Final answer:
To achieve a current of 1.2 amperes in the circuit with a 40 ohm resistor in series with a 100 ohm resistor (resistor A) and an unknown resistor (resistor B) in parallel, resistor B must be adjusted to have a resistance of 150 ohms.
Step-by-step explanation:
To determine the resistance to which resistor B must be adjusted to achieve a current of 1.2 amperes through the entire circuit, we'll use Ohm's law and the formula for parallel and series resistances.

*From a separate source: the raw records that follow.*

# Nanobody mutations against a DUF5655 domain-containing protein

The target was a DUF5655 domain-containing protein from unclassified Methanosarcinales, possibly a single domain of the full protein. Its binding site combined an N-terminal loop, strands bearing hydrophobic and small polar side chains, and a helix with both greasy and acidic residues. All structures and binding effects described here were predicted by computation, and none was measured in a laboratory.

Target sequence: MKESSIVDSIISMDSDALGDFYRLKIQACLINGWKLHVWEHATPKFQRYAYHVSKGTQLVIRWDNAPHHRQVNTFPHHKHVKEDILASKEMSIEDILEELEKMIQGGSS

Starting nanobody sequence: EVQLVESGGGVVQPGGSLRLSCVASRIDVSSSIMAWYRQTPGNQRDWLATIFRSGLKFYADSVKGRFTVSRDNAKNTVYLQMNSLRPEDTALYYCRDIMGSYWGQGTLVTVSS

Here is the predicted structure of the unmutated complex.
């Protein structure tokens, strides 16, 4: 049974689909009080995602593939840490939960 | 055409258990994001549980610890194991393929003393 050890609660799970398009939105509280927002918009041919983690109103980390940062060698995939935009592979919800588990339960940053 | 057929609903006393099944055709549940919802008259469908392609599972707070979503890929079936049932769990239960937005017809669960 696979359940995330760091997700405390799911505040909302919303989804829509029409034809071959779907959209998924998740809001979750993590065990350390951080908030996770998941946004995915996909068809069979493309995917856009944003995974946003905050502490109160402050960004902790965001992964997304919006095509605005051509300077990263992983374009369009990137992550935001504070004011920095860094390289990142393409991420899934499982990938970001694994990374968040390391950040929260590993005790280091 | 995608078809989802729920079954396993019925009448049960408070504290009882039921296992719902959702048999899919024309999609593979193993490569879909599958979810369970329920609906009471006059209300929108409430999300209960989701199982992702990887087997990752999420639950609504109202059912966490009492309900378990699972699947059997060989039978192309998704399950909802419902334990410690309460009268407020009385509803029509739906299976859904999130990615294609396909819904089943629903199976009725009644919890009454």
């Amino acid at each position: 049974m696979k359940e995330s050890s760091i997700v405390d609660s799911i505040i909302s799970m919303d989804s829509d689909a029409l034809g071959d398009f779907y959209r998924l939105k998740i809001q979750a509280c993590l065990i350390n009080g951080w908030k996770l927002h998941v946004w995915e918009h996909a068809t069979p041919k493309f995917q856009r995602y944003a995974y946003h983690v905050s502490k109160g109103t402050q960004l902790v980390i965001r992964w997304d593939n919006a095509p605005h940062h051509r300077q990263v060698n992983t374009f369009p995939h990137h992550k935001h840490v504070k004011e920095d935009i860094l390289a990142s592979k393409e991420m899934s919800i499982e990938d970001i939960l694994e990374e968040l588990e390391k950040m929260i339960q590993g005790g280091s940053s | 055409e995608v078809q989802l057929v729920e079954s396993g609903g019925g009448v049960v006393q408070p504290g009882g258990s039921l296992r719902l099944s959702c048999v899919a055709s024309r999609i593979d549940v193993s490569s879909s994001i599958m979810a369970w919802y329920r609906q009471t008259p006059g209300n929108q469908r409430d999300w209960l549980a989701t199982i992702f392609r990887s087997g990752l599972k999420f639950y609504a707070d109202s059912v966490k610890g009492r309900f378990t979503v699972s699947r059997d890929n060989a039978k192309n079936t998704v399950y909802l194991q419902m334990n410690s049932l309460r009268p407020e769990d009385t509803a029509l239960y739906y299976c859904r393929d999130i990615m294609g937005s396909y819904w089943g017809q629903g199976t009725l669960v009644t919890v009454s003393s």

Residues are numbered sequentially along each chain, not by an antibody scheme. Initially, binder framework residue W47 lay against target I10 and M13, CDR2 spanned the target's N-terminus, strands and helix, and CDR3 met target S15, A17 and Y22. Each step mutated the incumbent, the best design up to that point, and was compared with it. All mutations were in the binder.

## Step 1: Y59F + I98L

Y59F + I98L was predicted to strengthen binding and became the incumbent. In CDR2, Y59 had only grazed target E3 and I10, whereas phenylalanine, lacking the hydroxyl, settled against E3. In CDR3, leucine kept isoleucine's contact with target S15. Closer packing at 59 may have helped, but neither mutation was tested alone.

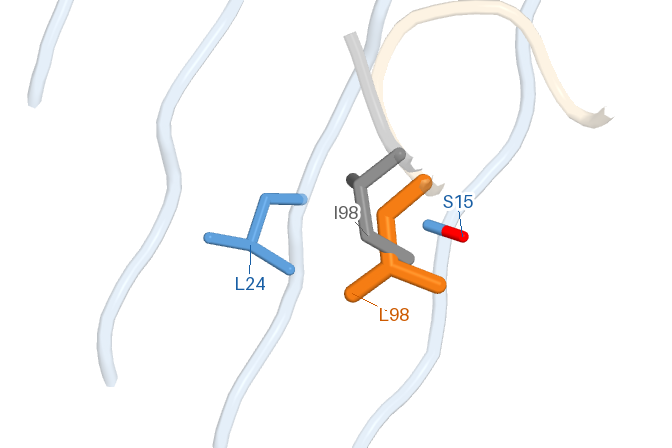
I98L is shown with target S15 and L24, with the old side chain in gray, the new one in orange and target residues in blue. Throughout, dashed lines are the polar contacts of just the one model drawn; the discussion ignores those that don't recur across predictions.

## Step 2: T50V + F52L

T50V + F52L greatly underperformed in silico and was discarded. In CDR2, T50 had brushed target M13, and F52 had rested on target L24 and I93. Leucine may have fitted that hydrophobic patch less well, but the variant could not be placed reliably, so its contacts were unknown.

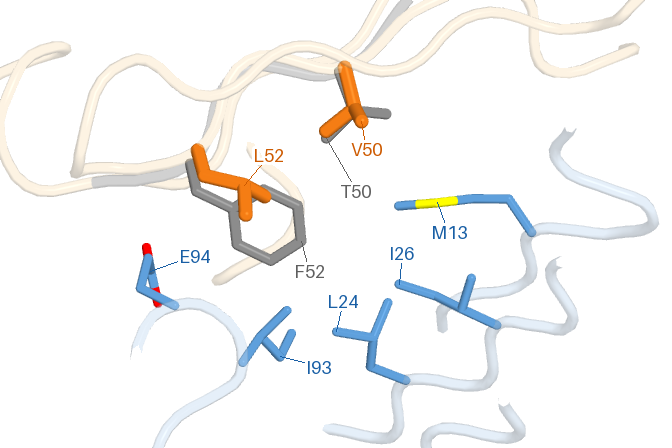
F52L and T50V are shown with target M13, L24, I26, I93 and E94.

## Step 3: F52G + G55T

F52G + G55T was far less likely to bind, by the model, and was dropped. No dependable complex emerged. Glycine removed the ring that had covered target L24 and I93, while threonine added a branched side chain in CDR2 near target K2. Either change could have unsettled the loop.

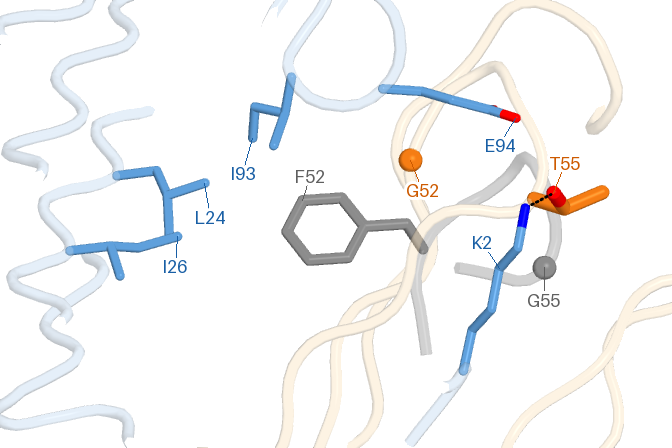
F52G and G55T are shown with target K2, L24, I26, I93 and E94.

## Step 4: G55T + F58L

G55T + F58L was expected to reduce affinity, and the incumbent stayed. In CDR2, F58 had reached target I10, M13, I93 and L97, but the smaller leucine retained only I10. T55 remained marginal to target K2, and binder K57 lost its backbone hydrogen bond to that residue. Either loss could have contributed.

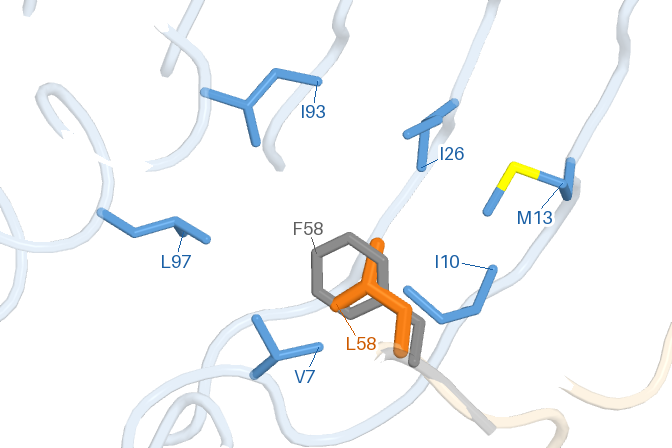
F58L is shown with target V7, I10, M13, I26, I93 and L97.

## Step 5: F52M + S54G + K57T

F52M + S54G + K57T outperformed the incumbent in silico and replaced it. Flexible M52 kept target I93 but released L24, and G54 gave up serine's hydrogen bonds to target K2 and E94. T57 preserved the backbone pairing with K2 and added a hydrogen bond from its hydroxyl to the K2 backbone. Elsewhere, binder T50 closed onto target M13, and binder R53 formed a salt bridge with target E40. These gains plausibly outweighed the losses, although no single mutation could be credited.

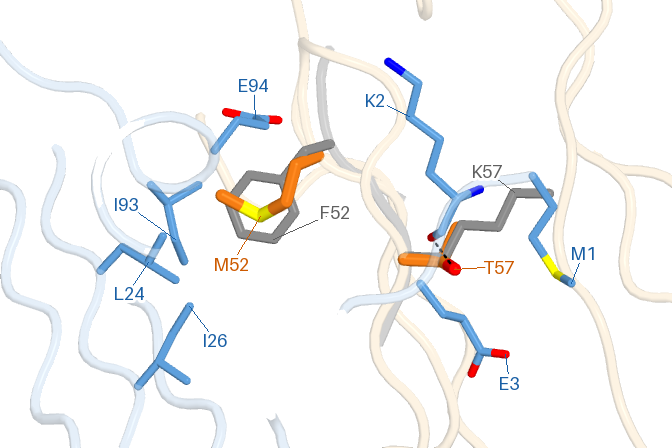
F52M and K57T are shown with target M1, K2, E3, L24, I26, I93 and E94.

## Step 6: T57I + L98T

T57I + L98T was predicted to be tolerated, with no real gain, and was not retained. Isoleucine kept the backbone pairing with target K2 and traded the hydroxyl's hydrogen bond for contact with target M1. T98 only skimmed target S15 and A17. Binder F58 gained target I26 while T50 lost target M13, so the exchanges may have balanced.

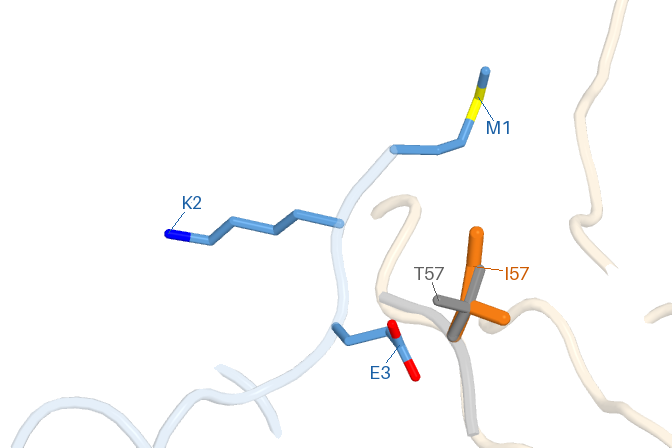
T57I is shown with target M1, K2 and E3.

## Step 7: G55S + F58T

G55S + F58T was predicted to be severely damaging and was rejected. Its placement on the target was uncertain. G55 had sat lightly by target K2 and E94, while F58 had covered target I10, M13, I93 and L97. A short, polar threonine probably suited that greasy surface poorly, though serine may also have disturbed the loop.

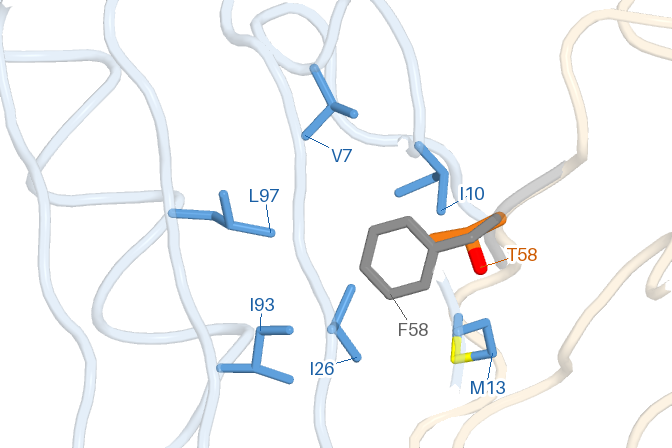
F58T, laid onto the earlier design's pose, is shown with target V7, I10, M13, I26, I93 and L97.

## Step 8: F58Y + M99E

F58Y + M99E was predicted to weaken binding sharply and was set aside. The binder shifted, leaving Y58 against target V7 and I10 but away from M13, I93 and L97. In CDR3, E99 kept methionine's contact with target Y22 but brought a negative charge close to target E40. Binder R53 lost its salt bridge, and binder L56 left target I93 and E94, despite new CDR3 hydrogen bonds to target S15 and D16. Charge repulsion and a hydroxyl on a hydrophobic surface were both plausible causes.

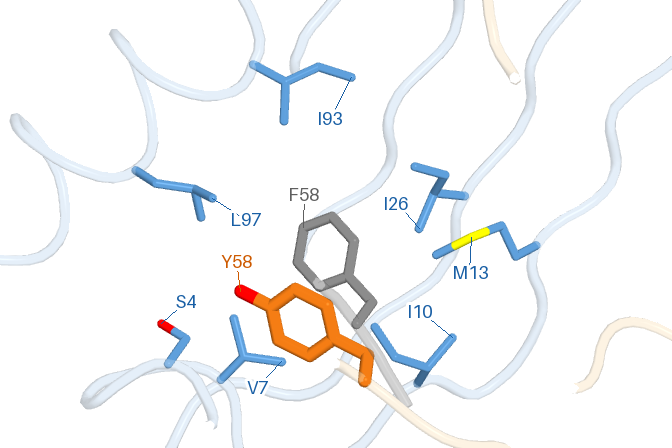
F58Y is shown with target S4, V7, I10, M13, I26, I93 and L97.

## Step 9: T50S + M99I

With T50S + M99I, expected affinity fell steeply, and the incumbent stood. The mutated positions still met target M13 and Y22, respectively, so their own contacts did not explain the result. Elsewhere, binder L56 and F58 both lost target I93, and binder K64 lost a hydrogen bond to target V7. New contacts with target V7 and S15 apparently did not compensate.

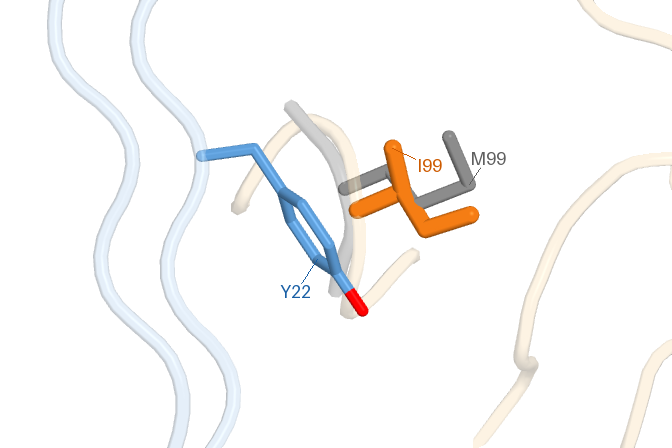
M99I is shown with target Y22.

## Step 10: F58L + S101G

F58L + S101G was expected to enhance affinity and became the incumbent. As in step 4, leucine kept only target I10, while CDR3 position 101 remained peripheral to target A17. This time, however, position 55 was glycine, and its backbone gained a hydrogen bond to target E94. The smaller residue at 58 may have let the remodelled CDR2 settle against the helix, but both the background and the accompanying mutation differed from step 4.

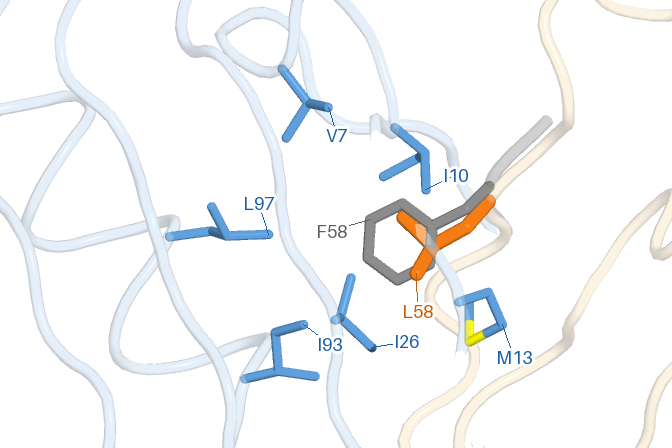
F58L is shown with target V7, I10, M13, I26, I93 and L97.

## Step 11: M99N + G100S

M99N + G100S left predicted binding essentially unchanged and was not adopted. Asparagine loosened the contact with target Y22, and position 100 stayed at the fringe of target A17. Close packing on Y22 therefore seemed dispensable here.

First, we calculate the total resistance needed for the entire circuit to allow a current of 1.2 A when the supply voltage is 120 V:
Using Ohm's law, V = I * R, we get
R = V / I
= 120 V / 1.2 A
= 100 Ω.
Now, we know that the series resistance (the 40 Ω resistor) must be added to the combined resistance of resistors A and B in parallel to get the total resistance of 100 Ω. Since the resistance of A is 100 Ω and R_series is 40 Ω:
R_total_parallel = R_total - R_series
= 100 Ω - 40 Ω
= 60 Ω
The equivalent resistance for resistors A and B in parallel (R_A and R_B) can be found with 1/R_total_parallel = 1/R_A + 1/R_B. Since 1/R_A = 1/100, we can solve for 1/R_B:
1/R_B = 1/R_total_parallel - 1/R_A
1/R_B = 1/60 Ω - 1/100 Ω
1/R_B = 5/300 Ω - 3/300 Ω
= 2/300 Ω
R_B = 300 Ω / 2
= 150 Ω
Therefore, resistor B must be adjusted to a resistance of 150 Ω to allow the desired 1.2 A of current through the entire circuit. This corresponds to option (d).